(Stored items)
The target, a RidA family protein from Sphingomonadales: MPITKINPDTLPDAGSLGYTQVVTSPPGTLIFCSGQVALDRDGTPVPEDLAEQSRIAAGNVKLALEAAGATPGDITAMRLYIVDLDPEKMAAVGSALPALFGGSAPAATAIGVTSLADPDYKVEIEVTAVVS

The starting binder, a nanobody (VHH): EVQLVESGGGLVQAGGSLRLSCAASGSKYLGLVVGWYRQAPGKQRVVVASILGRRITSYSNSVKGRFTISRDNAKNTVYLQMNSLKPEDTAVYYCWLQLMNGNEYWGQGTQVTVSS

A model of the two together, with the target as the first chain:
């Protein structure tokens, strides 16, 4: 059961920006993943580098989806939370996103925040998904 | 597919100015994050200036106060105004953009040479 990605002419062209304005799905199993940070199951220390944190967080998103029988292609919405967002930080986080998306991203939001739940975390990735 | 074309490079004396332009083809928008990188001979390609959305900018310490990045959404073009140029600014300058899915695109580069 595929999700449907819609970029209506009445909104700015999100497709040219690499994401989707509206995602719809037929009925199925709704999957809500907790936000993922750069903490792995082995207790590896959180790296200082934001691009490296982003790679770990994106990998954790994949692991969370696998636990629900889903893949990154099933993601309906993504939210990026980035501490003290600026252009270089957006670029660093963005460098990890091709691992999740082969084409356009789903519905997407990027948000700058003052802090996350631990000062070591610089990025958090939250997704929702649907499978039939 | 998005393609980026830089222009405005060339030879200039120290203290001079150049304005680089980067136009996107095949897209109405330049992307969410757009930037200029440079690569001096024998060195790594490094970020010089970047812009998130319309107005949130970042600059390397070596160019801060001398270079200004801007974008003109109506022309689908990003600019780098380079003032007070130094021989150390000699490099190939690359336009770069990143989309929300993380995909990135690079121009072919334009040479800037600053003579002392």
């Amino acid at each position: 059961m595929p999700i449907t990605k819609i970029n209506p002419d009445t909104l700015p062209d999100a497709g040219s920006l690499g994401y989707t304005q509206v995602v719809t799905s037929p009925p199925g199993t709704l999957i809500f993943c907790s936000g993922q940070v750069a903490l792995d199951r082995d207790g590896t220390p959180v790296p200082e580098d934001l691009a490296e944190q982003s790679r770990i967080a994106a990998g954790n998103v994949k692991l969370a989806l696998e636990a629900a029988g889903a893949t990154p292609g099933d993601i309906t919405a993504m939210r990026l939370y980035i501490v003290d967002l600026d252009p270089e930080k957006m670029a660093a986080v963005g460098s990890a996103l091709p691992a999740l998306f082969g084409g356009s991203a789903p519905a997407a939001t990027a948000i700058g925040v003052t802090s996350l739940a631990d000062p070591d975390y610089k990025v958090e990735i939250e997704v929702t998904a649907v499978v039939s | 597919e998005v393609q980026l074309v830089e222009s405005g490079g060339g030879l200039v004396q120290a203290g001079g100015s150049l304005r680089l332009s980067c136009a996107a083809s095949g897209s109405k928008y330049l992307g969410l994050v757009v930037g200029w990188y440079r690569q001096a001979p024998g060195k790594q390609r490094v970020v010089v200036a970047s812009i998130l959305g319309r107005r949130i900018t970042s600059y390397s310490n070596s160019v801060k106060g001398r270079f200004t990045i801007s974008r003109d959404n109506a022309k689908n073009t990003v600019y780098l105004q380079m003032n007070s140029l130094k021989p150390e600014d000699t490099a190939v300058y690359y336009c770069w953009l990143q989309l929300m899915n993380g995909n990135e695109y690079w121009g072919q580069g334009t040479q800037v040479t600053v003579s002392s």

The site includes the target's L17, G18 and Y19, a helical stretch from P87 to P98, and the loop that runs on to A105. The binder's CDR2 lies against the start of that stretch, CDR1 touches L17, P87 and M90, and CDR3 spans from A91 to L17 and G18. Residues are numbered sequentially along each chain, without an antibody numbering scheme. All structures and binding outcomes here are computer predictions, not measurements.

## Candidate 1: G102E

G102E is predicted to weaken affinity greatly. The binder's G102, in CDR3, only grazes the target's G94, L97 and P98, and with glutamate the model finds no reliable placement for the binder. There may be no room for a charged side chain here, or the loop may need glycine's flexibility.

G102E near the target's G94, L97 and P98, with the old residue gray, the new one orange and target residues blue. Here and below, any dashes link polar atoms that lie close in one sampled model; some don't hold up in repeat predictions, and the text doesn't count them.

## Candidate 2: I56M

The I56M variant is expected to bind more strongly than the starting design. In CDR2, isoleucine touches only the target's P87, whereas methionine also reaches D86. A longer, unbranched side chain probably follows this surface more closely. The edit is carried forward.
...
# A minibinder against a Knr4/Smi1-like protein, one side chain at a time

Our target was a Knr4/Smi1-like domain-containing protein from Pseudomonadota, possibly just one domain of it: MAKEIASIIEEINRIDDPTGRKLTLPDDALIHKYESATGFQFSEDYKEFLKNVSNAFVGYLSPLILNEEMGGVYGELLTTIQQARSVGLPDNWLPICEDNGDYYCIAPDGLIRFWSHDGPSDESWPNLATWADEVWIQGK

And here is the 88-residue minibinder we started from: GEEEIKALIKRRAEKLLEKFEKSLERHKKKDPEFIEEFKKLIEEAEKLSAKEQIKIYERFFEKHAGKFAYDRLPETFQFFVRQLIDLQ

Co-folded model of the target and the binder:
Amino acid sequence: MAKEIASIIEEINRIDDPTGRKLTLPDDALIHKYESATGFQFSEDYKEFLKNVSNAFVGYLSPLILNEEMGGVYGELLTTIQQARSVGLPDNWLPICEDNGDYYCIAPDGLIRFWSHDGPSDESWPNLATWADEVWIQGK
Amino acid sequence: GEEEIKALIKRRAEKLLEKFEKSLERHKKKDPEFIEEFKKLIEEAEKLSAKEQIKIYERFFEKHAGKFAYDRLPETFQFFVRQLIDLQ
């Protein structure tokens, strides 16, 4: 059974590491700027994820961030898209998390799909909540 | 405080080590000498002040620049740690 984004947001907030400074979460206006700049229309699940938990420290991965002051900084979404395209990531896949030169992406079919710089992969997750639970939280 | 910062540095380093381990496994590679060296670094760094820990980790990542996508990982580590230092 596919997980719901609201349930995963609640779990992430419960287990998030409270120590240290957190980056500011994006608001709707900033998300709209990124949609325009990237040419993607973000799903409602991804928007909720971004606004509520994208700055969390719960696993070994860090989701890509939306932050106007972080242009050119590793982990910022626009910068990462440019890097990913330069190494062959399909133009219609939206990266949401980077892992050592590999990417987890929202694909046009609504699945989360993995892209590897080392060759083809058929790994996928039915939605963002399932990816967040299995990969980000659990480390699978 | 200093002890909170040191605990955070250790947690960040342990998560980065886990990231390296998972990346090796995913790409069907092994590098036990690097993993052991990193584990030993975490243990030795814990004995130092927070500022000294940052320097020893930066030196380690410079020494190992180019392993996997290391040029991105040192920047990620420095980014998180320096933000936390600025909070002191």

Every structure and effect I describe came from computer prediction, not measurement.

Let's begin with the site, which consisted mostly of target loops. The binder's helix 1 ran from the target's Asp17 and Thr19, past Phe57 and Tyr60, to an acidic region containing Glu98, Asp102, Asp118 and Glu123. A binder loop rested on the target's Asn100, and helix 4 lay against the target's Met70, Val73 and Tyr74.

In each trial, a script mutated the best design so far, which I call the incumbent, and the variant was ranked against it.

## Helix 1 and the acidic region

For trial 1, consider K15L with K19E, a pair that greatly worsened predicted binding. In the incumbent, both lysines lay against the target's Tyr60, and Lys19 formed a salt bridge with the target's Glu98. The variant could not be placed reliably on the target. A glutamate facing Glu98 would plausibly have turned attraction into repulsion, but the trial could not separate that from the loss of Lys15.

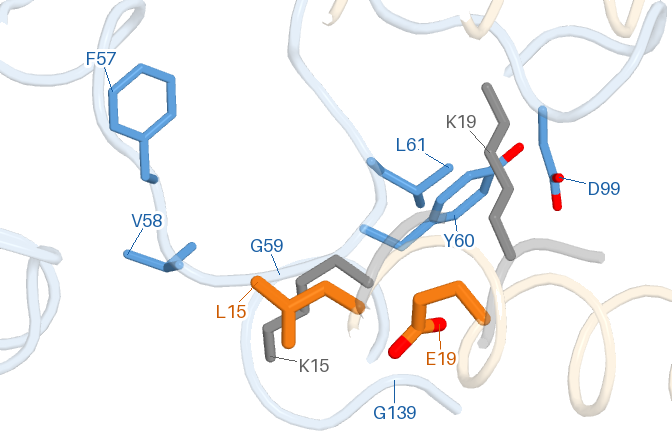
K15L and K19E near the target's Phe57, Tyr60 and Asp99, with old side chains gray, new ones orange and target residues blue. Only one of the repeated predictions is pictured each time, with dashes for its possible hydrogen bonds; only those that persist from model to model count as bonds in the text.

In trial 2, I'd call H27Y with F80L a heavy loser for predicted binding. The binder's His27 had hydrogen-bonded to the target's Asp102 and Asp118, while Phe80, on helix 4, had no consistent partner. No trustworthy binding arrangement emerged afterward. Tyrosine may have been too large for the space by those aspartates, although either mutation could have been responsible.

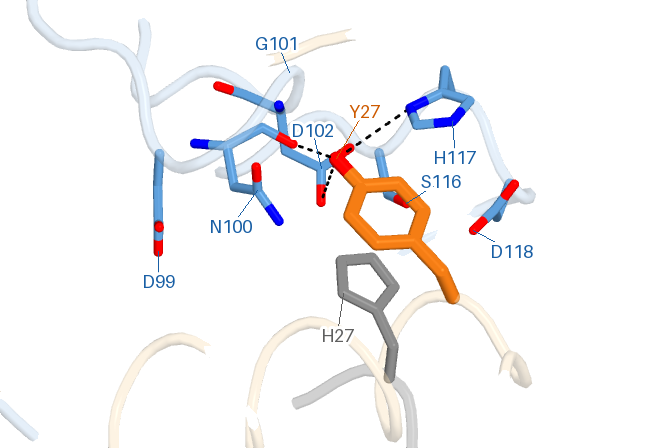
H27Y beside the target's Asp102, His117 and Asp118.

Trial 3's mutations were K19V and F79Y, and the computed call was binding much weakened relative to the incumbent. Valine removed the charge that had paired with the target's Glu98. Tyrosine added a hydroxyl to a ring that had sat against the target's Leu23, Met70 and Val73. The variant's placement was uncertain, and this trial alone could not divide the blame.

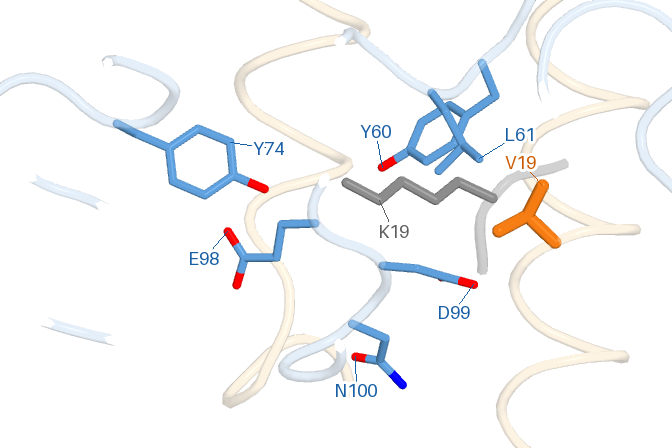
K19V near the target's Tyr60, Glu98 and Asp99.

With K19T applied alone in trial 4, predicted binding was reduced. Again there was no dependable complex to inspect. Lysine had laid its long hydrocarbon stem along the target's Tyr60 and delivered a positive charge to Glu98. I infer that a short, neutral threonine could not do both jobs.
---
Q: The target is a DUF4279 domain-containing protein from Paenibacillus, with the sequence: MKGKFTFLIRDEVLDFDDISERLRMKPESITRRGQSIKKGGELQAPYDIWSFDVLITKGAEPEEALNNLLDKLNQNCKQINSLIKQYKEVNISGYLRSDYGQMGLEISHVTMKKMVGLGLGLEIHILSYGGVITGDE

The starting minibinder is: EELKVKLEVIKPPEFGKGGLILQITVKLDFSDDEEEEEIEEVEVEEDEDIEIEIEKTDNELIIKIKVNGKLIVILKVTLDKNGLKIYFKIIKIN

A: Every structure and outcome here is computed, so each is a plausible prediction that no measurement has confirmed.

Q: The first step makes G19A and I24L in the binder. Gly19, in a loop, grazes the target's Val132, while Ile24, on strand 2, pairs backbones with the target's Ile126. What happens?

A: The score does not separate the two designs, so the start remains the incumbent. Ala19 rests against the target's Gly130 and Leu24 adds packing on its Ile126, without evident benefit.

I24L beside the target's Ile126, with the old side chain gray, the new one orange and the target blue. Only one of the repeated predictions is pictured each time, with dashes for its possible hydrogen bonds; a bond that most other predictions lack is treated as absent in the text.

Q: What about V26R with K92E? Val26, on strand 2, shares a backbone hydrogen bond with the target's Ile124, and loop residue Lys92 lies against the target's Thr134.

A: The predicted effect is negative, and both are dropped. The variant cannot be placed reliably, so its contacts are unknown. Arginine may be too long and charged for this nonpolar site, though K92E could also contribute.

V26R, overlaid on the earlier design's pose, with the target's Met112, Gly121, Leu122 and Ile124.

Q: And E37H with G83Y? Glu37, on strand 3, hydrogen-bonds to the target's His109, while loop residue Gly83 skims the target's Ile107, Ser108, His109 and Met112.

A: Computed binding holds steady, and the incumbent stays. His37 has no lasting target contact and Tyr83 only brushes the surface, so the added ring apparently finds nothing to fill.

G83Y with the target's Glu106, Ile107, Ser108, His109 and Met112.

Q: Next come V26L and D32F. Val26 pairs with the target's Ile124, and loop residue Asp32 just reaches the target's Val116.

Your task: Would you count the lines in the data that include the word "acidic" and reply with only the number?

Reply: 2